• What is required
Identify each line below containing the string "ClpS" and copy it.

Items listed in a dataset

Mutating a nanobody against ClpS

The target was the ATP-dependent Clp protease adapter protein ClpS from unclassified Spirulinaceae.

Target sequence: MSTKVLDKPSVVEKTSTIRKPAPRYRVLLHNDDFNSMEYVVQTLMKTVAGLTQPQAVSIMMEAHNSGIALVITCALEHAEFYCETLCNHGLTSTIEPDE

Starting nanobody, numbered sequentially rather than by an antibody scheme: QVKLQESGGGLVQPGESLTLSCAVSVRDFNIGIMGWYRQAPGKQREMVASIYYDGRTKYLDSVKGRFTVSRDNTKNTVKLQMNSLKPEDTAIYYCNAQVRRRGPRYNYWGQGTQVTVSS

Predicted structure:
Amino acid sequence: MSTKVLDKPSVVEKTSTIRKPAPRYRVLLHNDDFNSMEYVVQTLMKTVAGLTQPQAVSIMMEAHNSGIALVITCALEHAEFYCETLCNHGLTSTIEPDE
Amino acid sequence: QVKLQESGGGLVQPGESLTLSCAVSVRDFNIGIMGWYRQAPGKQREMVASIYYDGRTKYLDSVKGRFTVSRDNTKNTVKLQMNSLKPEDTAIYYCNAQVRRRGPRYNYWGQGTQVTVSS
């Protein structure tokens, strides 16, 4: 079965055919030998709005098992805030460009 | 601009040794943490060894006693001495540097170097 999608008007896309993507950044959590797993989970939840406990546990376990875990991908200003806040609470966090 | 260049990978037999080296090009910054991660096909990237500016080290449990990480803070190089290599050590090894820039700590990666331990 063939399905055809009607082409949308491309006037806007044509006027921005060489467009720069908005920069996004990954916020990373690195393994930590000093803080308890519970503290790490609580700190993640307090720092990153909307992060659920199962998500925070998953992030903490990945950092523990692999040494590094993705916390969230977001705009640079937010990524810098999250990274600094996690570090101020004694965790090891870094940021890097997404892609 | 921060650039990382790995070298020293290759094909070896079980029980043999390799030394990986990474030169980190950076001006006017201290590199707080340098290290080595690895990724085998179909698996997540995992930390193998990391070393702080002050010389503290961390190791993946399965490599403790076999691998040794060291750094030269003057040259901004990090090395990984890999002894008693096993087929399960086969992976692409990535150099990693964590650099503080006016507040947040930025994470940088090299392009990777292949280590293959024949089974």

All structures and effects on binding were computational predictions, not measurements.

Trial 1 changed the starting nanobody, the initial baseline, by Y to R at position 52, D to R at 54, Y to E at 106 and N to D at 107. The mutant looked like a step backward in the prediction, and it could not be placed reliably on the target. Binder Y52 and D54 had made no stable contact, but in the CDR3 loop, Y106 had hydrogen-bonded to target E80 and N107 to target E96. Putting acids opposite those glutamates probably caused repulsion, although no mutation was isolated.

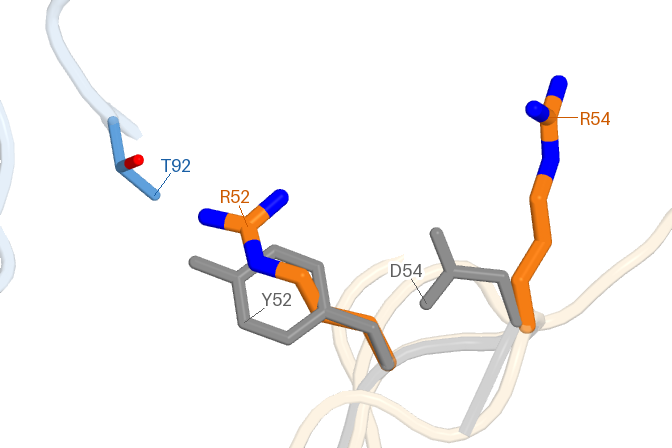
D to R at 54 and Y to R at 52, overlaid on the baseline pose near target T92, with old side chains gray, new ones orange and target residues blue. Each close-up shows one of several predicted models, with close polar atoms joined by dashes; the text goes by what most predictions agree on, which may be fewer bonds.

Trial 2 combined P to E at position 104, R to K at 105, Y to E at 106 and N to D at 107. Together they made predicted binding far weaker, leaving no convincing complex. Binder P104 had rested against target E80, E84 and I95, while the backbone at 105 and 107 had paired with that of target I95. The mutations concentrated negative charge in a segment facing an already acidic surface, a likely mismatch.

• Problem solution
Mutating a nanobody against ClpS
The target was the ATP-dependent Clp protease adapter protein ClpS from unclassified Spirulinaceae.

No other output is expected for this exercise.